Le communiqué a révélé d’autres signes de l’influence précoce de Warsh sur le débat, alors qu’il prend ses fonctions après avoir été nommé plus tôt cette année par le président Donald Trump, ce dernier s’attendant à ce qu’il procède aux baisses de taux qu’il a exigées.

La description de la situation économique a abordé des points sur lesquels Warsh a mis l’accent, mentionnant que “la croissance de la productivité et les investissements en capital sont solides”. Tout en reconnaissant que l’inflation était “élevée par rapport à l’objectif de 2 % fixé par le Comité”, ce phénomène a été attribué en partie à “des chocs d’offre qui ont entraîné des hausses de prix dans certains secteurs, notamment celui de l’énergie”.

Les nouvelles projections indiquent un ralentissement marqué de l’inflation l’année prochaine.

“Le Comité garantira la stabilité des prix”, indique le communiqué.

PREMIÈRE CONFÉRENCE DE PRESSE

Warsh doit tenir une conférence de presse à 14h30 EDT (18h30 GMT), clôturant ainsi sa première réunion depuis sa prise de fonction le 22 mai en remplacement de l’ancien président de la Fed, Jerome Powell.

Seuls 18 des 19 responsables de la politique monétaire ont soumis leurs prévisions de taux, et bien que le “point” manquant ne puisse être identifié, il a vraisemblablement été omis par Warsh, qui n’occupe ce poste que depuis environ trois semaines et s’est montré critique à l’égard du “Résumé des projections économiques”.

Ce communiqué marque un tournant non seulement au niveau de la direction de la banque centrale, mais aussi dans les perspectives de politique monétaire qui, depuis l’automne 2024, visaient à réduire les coûts d’emprunt après les hausses de taux mises en place pour aider à maîtriser l’inflation, qui avait atteint des sommets inégalés depuis 40 ans pendant la pandémie de COVID-19.

Les projections des responsables indiquaient que le taux directeur, fixé dans une fourchette de 3,50% à 3,75% depuis décembre, augmenterait d’ici la fin de cette année.

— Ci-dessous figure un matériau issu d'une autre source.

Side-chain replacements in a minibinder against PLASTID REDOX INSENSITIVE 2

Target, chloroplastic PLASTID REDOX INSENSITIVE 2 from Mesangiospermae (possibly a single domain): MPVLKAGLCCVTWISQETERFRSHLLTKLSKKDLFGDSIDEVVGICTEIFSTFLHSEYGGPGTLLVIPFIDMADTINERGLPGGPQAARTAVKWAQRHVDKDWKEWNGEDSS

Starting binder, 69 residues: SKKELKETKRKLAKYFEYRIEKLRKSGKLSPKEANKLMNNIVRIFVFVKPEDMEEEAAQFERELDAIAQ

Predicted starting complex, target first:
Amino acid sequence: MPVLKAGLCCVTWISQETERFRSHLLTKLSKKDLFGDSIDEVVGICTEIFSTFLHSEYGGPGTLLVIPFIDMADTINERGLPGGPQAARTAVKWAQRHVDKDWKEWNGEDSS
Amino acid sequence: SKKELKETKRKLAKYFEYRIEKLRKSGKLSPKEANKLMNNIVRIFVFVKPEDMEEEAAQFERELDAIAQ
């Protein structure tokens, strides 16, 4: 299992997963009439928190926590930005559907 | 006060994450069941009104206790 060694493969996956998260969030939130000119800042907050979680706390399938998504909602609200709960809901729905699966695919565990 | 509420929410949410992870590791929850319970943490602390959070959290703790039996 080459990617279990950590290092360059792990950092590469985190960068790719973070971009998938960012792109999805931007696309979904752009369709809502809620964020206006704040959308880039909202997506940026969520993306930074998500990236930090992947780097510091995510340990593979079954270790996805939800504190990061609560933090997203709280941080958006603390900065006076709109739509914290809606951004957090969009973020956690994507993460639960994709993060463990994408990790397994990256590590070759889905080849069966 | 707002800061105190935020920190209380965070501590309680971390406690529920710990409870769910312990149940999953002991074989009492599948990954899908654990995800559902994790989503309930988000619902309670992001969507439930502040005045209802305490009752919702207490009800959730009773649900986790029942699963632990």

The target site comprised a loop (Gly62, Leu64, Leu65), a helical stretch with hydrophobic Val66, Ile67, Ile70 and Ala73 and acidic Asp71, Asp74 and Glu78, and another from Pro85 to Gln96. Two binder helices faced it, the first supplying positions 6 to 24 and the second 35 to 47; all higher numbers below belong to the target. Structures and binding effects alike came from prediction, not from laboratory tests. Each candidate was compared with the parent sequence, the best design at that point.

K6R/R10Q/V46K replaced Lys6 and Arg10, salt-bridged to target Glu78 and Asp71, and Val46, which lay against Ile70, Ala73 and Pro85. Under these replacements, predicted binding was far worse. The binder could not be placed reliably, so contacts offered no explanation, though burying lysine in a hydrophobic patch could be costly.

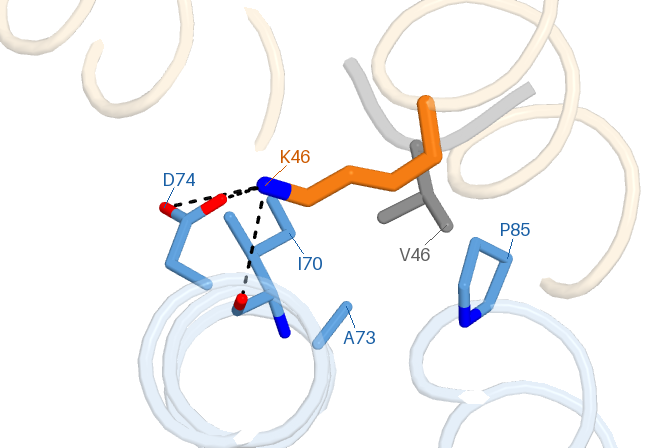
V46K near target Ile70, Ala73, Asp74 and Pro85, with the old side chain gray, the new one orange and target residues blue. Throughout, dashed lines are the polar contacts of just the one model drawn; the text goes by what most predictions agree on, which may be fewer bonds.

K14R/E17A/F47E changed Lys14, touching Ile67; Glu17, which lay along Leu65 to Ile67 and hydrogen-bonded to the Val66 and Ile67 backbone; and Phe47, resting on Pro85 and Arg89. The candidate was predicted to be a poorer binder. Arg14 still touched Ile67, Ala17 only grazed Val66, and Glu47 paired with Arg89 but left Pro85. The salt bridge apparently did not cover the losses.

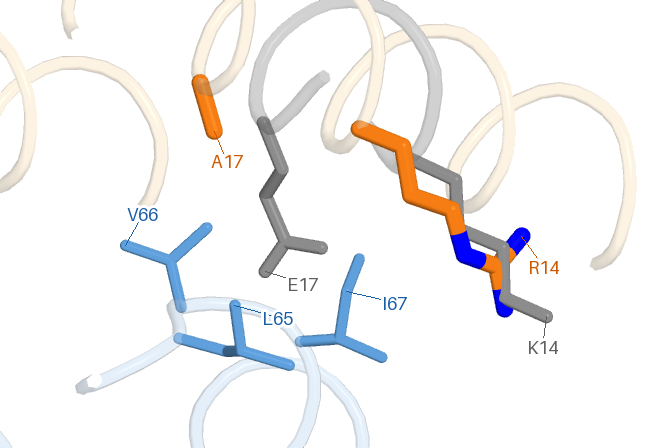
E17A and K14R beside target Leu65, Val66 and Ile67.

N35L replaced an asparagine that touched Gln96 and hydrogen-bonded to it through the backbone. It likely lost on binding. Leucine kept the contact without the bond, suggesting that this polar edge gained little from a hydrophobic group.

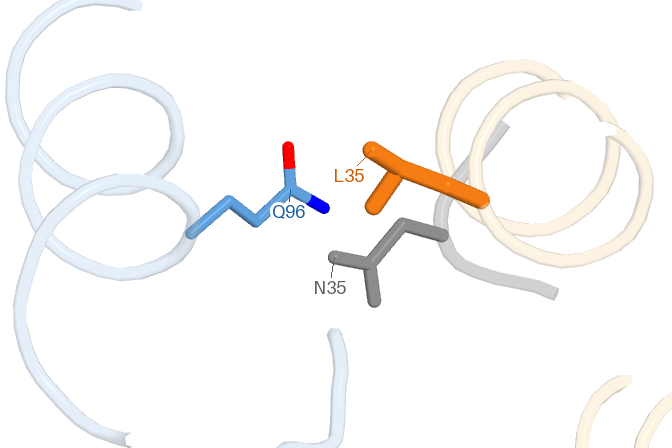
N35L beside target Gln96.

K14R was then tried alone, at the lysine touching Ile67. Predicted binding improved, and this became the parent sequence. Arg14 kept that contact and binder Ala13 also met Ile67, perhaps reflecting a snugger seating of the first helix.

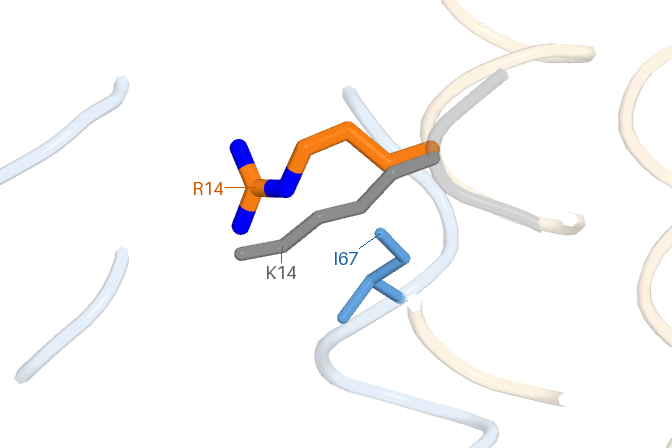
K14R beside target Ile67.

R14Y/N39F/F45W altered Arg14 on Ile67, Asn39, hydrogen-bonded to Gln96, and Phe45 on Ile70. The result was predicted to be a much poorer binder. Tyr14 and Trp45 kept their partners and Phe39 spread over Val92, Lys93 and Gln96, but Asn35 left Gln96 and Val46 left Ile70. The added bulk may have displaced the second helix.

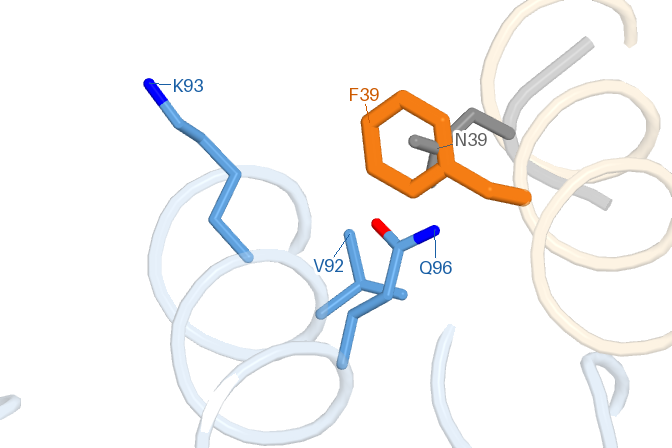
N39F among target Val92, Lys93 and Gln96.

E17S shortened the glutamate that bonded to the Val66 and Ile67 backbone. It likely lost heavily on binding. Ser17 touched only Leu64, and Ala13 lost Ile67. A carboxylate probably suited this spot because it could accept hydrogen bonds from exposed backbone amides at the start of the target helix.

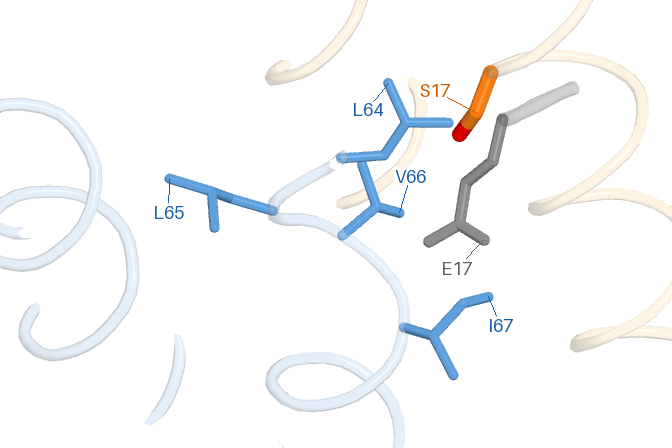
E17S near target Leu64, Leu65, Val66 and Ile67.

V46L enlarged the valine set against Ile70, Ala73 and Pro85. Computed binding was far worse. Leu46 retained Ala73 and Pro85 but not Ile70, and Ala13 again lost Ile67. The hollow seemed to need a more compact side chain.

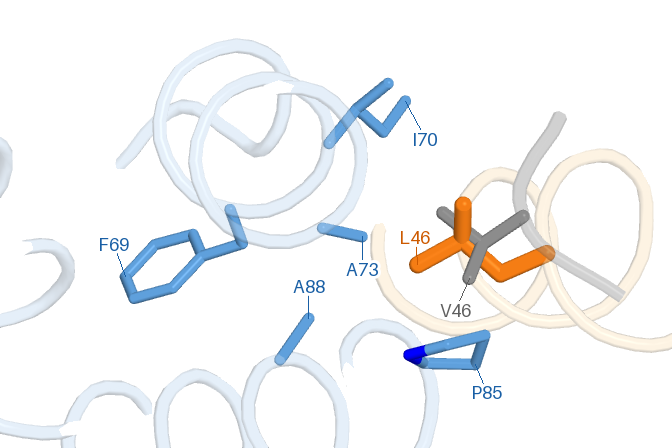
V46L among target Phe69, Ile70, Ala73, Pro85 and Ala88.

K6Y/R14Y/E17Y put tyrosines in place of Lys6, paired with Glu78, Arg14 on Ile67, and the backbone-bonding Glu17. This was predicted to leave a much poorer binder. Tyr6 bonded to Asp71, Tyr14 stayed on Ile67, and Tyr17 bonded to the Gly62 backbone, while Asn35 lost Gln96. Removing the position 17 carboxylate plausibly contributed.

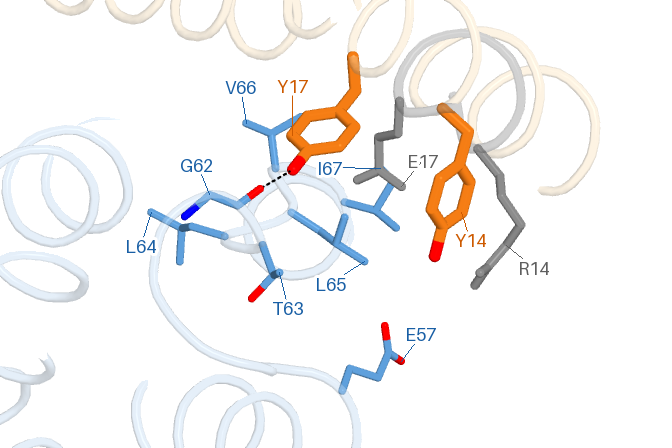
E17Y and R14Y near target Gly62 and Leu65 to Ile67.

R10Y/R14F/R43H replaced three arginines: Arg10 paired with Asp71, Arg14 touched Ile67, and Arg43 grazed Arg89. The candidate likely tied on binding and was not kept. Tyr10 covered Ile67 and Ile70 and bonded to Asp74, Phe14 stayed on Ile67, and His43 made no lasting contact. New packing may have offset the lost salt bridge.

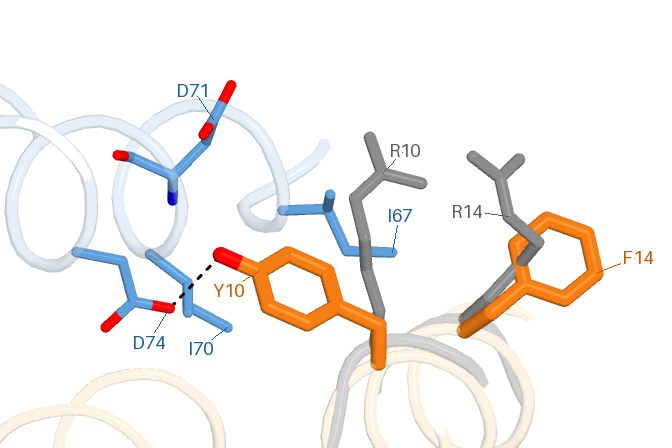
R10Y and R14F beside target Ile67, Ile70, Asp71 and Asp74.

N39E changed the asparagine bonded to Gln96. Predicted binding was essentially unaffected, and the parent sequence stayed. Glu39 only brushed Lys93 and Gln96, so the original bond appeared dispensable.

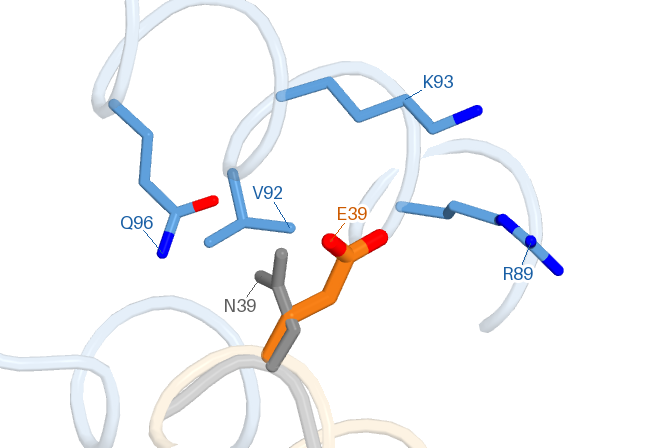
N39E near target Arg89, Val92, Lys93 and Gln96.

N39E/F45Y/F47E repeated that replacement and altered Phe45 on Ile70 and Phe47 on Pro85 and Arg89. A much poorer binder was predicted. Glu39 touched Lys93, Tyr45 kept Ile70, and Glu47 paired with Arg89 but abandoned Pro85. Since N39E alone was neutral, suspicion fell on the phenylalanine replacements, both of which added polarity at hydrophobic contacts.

Les prévisions d’inflation ont été revues à la hausse, passant de 2,7% pour la fin de 2026 à 3,6%, avant de retomber à 2,3% l’année prochaine, le tout sans hausse des taux – ce qui correspond au ton du communiqué attribuant la hausse des prix à des perturbations de l’offre qui devraient normalement s’estomper.

Les prévisions de croissance ont été légèrement revues à la baisse, le taux de chômage devant s’établir à 4,4% en fin d’année, soit le même niveau que dans les projections de la Fed de mars.